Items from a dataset
- - - - - - -
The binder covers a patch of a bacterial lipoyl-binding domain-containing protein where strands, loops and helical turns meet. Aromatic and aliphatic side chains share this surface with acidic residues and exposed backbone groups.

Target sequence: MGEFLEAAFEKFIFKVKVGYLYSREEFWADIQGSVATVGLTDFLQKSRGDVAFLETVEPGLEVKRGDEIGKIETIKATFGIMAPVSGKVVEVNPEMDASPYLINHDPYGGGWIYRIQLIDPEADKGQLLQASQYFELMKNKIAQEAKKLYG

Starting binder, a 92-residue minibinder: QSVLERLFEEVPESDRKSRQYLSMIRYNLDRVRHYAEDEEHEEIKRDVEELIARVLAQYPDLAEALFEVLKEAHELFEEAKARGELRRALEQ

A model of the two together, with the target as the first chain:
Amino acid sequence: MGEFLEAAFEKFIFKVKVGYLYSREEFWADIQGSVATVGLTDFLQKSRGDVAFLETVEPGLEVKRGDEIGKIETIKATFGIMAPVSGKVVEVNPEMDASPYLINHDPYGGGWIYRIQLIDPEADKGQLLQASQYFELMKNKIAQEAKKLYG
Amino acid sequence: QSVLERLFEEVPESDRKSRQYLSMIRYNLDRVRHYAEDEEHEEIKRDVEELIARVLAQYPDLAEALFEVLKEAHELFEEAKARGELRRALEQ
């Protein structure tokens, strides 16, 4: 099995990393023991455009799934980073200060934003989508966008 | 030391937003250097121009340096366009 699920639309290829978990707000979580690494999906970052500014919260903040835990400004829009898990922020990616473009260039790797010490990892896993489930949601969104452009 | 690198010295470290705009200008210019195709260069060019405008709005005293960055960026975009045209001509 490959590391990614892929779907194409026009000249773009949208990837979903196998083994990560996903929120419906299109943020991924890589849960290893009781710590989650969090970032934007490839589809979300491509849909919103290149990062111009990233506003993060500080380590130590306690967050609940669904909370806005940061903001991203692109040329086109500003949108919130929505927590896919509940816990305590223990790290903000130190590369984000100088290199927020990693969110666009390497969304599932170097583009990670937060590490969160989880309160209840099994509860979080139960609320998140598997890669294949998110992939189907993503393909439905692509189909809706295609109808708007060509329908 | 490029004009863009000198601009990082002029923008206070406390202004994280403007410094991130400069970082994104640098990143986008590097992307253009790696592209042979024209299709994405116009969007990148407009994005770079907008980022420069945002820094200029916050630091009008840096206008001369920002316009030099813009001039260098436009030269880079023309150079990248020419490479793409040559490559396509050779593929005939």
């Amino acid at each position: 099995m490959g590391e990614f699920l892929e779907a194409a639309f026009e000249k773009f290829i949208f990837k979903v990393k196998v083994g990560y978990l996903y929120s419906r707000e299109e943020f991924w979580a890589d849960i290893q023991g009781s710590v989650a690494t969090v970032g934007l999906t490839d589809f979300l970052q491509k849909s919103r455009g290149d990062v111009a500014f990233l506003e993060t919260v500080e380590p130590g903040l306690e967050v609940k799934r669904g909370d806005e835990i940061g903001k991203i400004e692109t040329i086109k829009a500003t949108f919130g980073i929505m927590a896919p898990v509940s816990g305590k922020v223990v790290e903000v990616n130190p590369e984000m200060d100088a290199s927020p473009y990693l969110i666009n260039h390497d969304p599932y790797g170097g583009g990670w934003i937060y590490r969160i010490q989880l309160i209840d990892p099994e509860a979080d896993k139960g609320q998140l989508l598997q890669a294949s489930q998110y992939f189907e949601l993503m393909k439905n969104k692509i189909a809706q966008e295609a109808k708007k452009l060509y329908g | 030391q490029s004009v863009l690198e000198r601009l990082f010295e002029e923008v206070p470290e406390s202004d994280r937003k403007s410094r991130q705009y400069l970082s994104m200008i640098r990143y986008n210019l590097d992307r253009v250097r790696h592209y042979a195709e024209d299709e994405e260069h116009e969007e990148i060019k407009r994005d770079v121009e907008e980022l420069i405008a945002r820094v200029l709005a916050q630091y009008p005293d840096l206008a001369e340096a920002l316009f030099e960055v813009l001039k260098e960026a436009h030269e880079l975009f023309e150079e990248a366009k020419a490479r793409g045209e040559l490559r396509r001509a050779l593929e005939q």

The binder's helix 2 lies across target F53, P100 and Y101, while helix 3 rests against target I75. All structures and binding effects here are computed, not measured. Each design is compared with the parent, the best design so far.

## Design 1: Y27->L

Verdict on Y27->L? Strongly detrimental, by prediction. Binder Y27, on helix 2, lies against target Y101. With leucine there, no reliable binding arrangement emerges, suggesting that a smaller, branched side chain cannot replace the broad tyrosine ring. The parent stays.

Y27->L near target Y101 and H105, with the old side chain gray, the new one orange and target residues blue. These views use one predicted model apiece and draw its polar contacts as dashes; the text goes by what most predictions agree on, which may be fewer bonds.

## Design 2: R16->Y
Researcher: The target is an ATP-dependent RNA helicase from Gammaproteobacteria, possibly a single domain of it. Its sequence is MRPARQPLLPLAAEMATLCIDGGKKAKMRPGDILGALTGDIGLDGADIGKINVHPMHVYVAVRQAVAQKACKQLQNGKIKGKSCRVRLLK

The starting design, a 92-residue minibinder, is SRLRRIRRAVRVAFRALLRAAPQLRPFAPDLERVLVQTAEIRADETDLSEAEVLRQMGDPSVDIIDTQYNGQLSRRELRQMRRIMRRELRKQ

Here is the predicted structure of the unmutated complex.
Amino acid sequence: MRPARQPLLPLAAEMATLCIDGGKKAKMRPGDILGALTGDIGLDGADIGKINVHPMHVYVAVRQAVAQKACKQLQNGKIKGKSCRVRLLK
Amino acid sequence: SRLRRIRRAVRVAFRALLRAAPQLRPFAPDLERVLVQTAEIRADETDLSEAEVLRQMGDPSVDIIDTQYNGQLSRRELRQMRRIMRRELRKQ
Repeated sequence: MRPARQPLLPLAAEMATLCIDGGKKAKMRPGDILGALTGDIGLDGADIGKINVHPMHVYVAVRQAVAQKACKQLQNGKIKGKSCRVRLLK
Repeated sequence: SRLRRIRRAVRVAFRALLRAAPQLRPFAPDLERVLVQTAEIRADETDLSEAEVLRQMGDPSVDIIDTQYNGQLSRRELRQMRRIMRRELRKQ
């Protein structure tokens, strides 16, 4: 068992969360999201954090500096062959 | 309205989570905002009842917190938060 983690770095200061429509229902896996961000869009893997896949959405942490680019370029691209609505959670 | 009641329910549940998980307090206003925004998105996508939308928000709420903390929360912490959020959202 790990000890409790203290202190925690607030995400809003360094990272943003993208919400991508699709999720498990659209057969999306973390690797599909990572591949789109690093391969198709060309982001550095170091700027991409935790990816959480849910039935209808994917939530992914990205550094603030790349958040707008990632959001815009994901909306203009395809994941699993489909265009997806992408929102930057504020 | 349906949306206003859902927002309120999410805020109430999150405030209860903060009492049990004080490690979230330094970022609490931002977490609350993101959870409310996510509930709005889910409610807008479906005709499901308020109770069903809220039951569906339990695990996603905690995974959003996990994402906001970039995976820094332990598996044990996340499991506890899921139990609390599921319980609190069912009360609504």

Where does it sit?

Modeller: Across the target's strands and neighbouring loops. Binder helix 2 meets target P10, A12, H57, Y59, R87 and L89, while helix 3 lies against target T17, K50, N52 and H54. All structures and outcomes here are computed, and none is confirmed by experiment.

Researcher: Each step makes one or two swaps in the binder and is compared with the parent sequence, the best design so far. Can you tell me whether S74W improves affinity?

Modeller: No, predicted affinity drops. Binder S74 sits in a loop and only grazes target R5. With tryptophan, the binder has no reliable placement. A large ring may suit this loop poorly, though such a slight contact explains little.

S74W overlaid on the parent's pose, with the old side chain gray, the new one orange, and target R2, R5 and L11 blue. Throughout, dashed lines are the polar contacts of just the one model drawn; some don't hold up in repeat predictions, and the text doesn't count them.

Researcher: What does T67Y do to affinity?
- - - - - - -
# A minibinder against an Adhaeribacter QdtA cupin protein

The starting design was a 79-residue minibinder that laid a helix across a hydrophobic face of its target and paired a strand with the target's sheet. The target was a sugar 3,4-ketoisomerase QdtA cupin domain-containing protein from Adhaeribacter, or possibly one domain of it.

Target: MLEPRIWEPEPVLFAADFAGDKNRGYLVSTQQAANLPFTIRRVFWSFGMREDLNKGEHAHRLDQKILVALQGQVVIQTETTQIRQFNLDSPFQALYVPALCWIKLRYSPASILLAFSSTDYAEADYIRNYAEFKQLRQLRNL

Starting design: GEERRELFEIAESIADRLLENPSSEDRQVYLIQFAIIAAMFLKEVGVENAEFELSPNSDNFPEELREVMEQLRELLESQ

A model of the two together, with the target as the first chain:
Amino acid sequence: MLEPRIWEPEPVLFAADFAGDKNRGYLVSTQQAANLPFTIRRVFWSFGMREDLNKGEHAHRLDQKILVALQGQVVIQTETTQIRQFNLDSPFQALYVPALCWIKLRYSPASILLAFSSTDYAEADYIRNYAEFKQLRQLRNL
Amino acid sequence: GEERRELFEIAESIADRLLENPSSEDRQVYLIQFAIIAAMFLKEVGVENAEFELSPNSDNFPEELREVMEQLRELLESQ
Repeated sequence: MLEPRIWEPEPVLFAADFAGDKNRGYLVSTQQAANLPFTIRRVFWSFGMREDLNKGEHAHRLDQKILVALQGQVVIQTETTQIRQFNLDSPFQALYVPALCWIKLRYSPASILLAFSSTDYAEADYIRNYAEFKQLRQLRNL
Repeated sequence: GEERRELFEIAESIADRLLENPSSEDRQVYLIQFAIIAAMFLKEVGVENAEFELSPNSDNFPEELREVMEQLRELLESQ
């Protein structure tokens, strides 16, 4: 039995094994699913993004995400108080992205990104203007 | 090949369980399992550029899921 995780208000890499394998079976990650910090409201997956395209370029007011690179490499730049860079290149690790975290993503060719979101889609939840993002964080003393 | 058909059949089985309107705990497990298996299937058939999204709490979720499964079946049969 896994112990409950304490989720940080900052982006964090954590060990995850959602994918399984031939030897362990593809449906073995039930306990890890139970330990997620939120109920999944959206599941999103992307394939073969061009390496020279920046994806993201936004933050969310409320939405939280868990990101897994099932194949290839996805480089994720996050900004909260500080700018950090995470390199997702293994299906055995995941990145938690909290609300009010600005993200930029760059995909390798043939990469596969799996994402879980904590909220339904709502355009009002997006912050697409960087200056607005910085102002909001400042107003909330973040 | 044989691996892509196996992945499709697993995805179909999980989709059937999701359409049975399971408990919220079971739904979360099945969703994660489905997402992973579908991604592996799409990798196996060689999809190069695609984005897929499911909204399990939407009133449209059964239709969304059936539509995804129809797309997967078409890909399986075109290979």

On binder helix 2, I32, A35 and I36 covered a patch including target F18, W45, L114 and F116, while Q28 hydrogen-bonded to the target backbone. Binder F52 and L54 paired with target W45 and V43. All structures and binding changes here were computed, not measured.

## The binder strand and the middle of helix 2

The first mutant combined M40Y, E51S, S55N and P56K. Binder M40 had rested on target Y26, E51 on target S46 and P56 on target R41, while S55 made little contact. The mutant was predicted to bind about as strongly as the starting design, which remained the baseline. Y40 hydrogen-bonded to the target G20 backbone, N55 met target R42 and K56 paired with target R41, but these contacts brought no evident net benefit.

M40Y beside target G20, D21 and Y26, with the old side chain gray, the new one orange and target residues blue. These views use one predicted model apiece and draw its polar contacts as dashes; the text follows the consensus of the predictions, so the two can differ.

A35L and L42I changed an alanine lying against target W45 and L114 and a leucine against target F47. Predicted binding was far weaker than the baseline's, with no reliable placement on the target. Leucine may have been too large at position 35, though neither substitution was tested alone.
- - - - - - -
## TASK STATEMENT
Where in the entries does the word "cupin" occur? Copy out each line that has it.

## EXERCISE SOLUTION
# A minibinder against an Adhaeribacter QdtA cupin protein
The starting design was a 79-residue minibinder that laid a helix across a hydrophobic face of its target and paired a strand with the target's sheet. The target was a sugar 3,4-ketoisomerase QdtA cupin domain-containing protein from Adhaeribacter, or possibly one domain of it.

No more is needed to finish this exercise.